ご教示のほど、よろしくお願い申しあげます。
マンモグラフィ、超音波検査にて、右乳房にしこりを発見。
生検、MRI、骨シンチ、PET検査にて、非浸潤がんと診断されました。
しこり大きさ2.3センチ、MRIでは大きく広がっている様子、PETではリンパ節に
がんらしき?数個映っている模様だが、FDG集積(私には何のことか理解できず)は見られず、
手術時のセンチネル生検にて、リンパ節郭清と全摘にするかの最終判断をすると言われました。
浸潤がんの可能性もあるようです。
左乳房の4ミリのしこりは、穿刺吸引細胞診の結果、要経過観察に。
①現時点では、乳房温存術の手術と放射線治療を勧められていますが、
それでいいのでしょうか? 非浸潤がんは、一般的に温存手術なのでしょうか?
温存で局所再発した場合、約50%は浸潤がんになるとの情報を得たのですが、それならば最初から全摘すれば再発の心配も少ないので、私は全摘でもいいのかと思うのですが。
選択に迷っています。
局所再発した場合に、それから全摘しても生存率に変わりはないと聞いたのですが、
浸潤がんとして再発しても生存率に変わりはないのですか?
②一般的な温存手術というのは、皮下乳腺全摘出術あるいは皮膚温存乳房切除術のことでしょうか?

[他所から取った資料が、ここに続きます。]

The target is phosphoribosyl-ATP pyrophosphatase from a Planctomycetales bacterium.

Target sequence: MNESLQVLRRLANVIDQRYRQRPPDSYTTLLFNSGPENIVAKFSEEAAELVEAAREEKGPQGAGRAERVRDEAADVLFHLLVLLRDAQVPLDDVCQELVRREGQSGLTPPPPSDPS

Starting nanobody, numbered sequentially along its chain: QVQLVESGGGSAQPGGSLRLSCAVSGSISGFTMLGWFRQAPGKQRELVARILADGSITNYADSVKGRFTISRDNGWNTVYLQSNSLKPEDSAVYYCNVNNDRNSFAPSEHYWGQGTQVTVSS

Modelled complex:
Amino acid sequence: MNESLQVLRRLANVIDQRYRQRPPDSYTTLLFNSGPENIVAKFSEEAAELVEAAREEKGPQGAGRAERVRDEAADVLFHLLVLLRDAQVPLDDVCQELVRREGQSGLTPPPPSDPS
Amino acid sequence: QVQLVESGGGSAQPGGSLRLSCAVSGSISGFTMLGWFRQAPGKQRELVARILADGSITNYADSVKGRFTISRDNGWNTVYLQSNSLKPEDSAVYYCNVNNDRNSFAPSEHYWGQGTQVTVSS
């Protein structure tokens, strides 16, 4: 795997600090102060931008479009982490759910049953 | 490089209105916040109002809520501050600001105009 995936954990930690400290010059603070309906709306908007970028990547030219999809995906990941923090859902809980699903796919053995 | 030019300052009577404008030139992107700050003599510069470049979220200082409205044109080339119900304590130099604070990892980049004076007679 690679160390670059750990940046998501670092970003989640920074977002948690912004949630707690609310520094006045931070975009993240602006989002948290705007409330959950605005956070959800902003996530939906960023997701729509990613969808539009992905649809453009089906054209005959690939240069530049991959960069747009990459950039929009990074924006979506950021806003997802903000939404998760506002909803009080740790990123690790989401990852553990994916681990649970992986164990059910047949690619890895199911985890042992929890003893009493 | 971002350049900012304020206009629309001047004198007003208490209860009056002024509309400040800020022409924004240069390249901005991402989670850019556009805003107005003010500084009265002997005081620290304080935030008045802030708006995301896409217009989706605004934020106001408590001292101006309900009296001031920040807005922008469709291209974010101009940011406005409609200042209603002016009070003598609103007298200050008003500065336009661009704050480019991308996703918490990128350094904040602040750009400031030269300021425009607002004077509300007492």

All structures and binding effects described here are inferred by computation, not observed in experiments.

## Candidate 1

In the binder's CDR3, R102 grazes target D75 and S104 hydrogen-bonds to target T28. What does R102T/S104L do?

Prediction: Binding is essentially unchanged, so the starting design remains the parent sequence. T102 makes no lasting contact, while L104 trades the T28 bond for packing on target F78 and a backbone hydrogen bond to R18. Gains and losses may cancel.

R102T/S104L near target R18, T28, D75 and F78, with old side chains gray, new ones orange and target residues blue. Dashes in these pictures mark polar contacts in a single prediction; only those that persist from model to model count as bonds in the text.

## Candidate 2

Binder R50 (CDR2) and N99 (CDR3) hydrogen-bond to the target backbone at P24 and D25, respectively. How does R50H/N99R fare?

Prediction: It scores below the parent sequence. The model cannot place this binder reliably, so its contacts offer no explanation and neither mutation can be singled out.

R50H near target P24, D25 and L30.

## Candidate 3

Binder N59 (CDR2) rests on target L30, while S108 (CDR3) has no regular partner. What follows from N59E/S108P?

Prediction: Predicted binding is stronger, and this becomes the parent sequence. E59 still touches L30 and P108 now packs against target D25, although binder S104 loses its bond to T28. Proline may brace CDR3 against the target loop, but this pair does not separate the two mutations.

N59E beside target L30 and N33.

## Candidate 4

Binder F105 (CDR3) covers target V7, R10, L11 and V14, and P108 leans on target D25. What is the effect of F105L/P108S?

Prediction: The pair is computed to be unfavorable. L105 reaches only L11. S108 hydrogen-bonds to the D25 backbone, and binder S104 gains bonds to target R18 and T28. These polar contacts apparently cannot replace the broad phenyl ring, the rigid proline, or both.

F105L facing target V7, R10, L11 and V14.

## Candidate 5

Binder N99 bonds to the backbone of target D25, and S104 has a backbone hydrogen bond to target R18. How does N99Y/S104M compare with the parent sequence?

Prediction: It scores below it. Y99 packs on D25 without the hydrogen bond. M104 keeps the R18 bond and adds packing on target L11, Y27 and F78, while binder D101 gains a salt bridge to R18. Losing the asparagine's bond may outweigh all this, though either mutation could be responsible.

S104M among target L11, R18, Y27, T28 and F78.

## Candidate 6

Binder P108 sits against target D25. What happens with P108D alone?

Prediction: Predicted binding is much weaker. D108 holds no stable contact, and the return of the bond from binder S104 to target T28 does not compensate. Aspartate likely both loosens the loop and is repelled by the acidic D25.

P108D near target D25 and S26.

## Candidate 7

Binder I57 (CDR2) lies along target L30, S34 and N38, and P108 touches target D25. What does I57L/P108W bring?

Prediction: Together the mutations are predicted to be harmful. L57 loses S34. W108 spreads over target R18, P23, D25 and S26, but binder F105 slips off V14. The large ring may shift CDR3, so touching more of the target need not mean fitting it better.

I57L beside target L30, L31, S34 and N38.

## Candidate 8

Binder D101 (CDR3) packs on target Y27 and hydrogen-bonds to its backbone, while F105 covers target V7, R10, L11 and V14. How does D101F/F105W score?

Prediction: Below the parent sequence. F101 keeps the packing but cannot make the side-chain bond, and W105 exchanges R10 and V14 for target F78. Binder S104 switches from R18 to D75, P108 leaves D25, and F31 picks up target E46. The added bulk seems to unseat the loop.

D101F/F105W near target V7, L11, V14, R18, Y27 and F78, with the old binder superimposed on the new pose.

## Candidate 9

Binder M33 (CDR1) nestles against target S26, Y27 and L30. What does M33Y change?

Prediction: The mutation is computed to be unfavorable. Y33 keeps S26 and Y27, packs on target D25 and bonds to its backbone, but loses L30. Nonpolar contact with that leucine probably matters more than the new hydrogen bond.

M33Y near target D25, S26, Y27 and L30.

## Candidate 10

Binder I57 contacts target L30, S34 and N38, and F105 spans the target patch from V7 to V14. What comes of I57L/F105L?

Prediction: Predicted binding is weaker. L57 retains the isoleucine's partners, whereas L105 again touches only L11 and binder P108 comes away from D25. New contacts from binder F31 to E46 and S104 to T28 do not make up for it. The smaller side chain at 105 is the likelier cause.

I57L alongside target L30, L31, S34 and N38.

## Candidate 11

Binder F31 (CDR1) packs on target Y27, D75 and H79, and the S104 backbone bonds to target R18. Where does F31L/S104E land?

現時点での私の病状では、どの手術方法が望ましいのか教えてください。
実母は、乳がん、卵巣がんを罹患し、全摘、抗がん剤治療を受けました。
母の全摘、リンパ節郭清によるリンパ浮腫を見てきているだけに、全摘すると日常生活に支障ありと思っているのですが、担当医は、それは昔のことと言われます。
実際はどうなのでしょうか?
田澤先生からの回答
こんにちは。田澤です。
質問者には申し訳ありませんが…
そもそも「非浸潤癌の診断」なのに、「骨シンチ」や「PET」を撮影している時点で(私にとっては)「コメントするに値しない診療」として興味を失ってしまいます。(本当に申し訳ありません)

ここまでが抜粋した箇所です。